Instructions to follow
Restate the entries below exactly, and keep all images out of the answer.

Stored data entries
· · ·
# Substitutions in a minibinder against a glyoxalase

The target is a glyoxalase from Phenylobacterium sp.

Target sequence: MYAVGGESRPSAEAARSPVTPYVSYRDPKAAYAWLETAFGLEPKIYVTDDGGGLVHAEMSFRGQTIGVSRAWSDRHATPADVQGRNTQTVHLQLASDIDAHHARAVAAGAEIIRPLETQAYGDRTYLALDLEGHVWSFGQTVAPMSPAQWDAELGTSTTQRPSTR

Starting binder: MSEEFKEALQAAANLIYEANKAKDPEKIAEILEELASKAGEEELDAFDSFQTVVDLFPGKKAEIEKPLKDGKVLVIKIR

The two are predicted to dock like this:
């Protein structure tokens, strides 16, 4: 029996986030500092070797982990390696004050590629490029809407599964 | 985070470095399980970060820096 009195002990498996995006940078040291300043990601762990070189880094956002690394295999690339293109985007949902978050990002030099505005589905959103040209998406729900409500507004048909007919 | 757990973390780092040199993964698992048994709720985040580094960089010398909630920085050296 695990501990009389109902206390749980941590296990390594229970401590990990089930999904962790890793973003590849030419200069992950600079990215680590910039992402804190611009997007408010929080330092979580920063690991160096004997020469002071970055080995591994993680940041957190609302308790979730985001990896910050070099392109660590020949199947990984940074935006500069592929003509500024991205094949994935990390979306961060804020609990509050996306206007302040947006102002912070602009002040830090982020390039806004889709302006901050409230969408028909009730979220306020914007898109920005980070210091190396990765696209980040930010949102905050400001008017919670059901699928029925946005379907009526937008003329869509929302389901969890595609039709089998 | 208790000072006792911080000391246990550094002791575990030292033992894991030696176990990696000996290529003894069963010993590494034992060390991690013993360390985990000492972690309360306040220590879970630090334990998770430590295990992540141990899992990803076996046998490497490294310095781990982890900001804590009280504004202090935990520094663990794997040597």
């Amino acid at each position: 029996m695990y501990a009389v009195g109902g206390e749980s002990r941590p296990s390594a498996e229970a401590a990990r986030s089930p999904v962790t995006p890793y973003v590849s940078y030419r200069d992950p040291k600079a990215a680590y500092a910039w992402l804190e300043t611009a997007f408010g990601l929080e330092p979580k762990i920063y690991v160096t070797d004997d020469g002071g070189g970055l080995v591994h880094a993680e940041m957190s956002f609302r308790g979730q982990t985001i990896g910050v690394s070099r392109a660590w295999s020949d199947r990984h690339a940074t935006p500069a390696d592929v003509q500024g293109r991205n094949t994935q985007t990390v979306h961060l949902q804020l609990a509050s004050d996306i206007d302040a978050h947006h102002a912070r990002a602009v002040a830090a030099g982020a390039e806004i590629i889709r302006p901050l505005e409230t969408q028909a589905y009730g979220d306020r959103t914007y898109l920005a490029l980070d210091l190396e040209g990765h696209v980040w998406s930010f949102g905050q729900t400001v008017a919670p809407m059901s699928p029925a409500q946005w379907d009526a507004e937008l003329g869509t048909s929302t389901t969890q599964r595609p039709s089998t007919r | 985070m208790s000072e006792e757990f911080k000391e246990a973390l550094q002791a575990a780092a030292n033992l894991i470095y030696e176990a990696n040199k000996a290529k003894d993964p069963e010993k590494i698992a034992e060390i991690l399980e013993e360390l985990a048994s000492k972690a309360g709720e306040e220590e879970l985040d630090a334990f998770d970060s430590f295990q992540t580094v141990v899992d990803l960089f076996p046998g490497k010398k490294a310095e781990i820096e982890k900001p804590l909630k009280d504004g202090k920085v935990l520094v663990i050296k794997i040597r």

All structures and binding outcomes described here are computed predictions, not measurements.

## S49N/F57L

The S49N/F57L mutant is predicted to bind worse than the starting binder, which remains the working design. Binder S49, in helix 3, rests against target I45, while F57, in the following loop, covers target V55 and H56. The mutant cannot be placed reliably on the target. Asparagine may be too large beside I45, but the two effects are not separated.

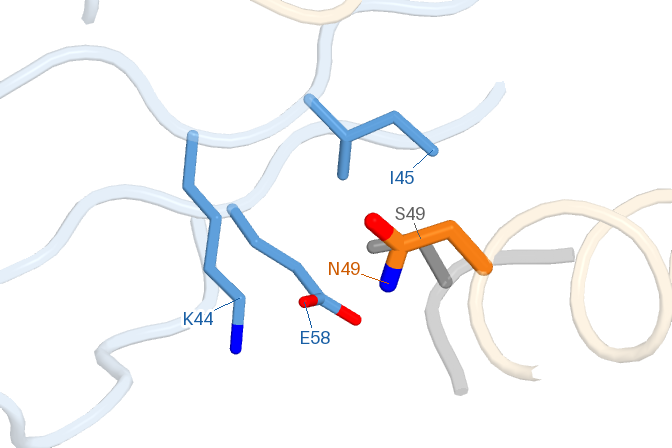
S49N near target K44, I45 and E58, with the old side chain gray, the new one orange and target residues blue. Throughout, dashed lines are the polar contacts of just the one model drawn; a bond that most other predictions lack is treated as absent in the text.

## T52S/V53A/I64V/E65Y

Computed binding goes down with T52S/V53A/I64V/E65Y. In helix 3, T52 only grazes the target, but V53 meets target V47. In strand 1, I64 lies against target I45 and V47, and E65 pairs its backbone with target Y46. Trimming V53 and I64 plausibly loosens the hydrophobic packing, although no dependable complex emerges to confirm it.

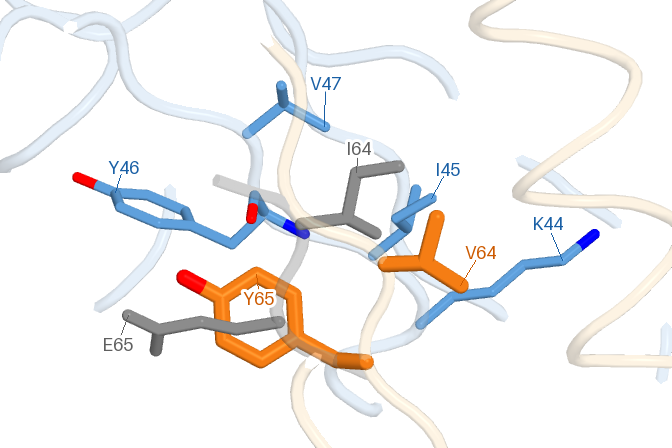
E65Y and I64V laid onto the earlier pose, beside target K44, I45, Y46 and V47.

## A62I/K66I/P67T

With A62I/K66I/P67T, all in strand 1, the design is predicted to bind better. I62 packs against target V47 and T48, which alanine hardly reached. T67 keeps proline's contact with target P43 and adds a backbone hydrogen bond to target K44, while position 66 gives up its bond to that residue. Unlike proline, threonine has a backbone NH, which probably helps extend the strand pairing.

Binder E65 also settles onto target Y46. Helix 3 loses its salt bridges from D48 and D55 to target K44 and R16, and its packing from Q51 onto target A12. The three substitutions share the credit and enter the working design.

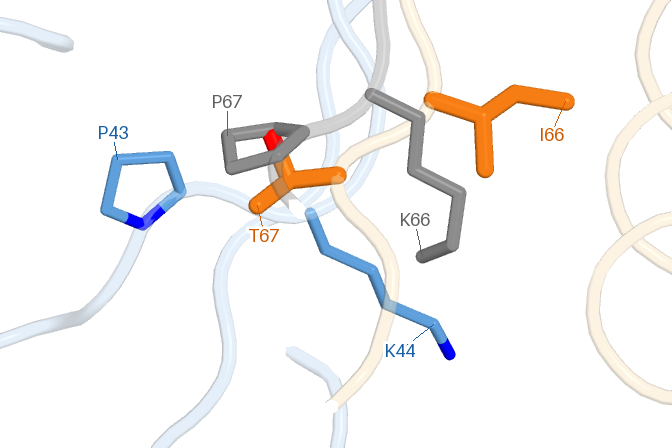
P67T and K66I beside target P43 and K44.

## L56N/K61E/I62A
· · ·
Solution below
# Substitutions in a minibinder against a glyoxalase

The target is a glyoxalase from Phenylobacterium sp.

Target sequence: MYAVGGESRPSAEAARSPVTPYVSYRDPKAAYAWLETAFGLEPKIYVTDDGGGLVHAEMSFRGQTIGVSRAWSDRHATPADVQGRNTQTVHLQLASDIDAHHARAVAAGAEIIRPLETQAYGDRTYLALDLEGHVWSFGQTVAPMSPAQWDAELGTSTTQRPSTR

Starting binder: MSEEFKEALQAAANLIYEANKAKDPEKIAEILEELASKAGEEELDAFDSFQTVVDLFPGKKAEIEKPLKDGKVLVIKIR

The two are predicted to dock like this:
């Protein structure tokens, strides 16, 4: 029996986030500092070797982990390696004050590629490029809407599964 | 985070470095399980970060820096 009195002990498996995006940078040291300043990601762990070189880094956002690394295999690339293109985007949902978050990002030099505005589905959103040209998406729900409500507004048909007919 | 757990973390780092040199993964698992048994709720985040580094960089010398909630920085050296 695990501990009389109902206390749980941590296990390594229970401590990990089930999904962790890793973003590849030419200069992950600079990215680590910039992402804190611009997007408010929080330092979580920063690991160096004997020469002071970055080995591994993680940041957190609302308790979730985001990896910050070099392109660590020949199947990984940074935006500069592929003509500024991205094949994935990390979306961060804020609990509050996306206007302040947006102002912070602009002040830090982020390039806004889709302006901050409230969408028909009730979220306020914007898109920005980070210091190396990765696209980040930010949102905050400001008017919670059901699928029925946005379907009526937008003329869509929302389901969890595609039709089998 | 208790000072006792911080000391246990550094002791575990030292033992894991030696176990990696000996290529003894069963010993590494034992060390991690013993360390985990000492972690309360306040220590879970630090334990998770430590295990992540141990899992990803076996046998490497490294310095781990982890900001804590009280504004202090935990520094663990794997040597």
């Amino acid at each position: 029996m695990y501990a009389v009195g109902g206390e749980s002990r941590p296990s390594a498996e229970a401590a990990r986030s089930p999904v962790t995006p890793y973003v590849s940078y030419r200069d992950p040291k600079a990215a680590y500092a910039w992402l804190e300043t611009a997007f408010g990601l929080e330092p979580k762990i920063y690991v160096t070797d004997d020469g002071g070189g970055l080995v591994h880094a993680e940041m957190s956002f609302r308790g979730q982990t985001i990896g910050v690394s070099r392109a660590w295999s020949d199947r990984h690339a940074t935006p500069a390696d592929v003509q500024g293109r991205n094949t994935q985007t990390v979306h961060l949902q804020l609990a509050s004050d996306i206007d302040a978050h947006h102002a912070r990002a602009v002040a830090a030099g982020a390039e806004i590629i889709r302006p901050l505005e409230t969408q028909a589905y009730g979220d306020r959103t914007y898109l920005a490029l980070d210091l190396e040209g990765h696209v980040w998406s930010f949102g905050q729900t400001v008017a919670p809407m059901s699928p029925a409500q946005w379907d009526a507004e937008l003329g869509t048909s929302t389901t969890q599964r595609p039709s089998t007919r | 985070m208790s000072e006792e757990f911080k000391e246990a973390l550094q002791a575990a780092a030292n033992l894991i470095y030696e176990a990696n040199k000996a290529k003894d993964p069963e010993k590494i698992a034992e060390i991690l399980e013993e360390l985990a048994s000492k972690a309360g709720e306040e220590e879970l985040d630090a334990f998770d970060s430590f295990q992540t580094v141990v899992d990803l960089f076996p046998g490497k010398k490294a310095e781990i820096e982890k900001p804590l909630k009280d504004g202090k920085v935990l520094v663990i050296k794997i040597r």

All structures and binding outcomes described here are computed predictions, not measurements.

## S49N/F57L

The S49N/F57L mutant is predicted to bind worse than the starting binder, which remains the working design. Binder S49, in helix 3, rests against target I45, while F57, in the following loop, covers target V55 and H56. The mutant cannot be placed reliably on the target. Asparagine may be too large beside I45, but the two effects are not separated.

S49N near target K44, I45 and E58, with the old side chain gray, the new one orange and target residues blue. Throughout, dashed lines are the polar contacts of just the one model drawn; a bond that most other predictions lack is treated as absent in the text.

## T52S/V53A/I64V/E65Y

Computed binding goes down with T52S/V53A/I64V/E65Y. In helix 3, T52 only grazes the target, but V53 meets target V47. In strand 1, I64 lies against target I45 and V47, and E65 pairs its backbone with target Y46. Trimming V53 and I64 plausibly loosens the hydrophobic packing, although no dependable complex emerges to confirm it.

E65Y and I64V laid onto the earlier pose, beside target K44, I45, Y46 and V47.

## A62I/K66I/P67T

With A62I/K66I/P67T, all in strand 1, the design is predicted to bind better. I62 packs against target V47 and T48, which alanine hardly reached. T67 keeps proline's contact with target P43 and adds a backbone hydrogen bond to target K44, while position 66 gives up its bond to that residue. Unlike proline, threonine has a backbone NH, which probably helps extend the strand pairing.

Binder E65 also settles onto target Y46. Helix 3 loses its salt bridges from D48 and D55 to target K44 and R16, and its packing from Q51 onto target A12. The three substitutions share the credit and enter the working design.

P67T and K66I beside target P43 and K44.

## L56N/K61E/I62A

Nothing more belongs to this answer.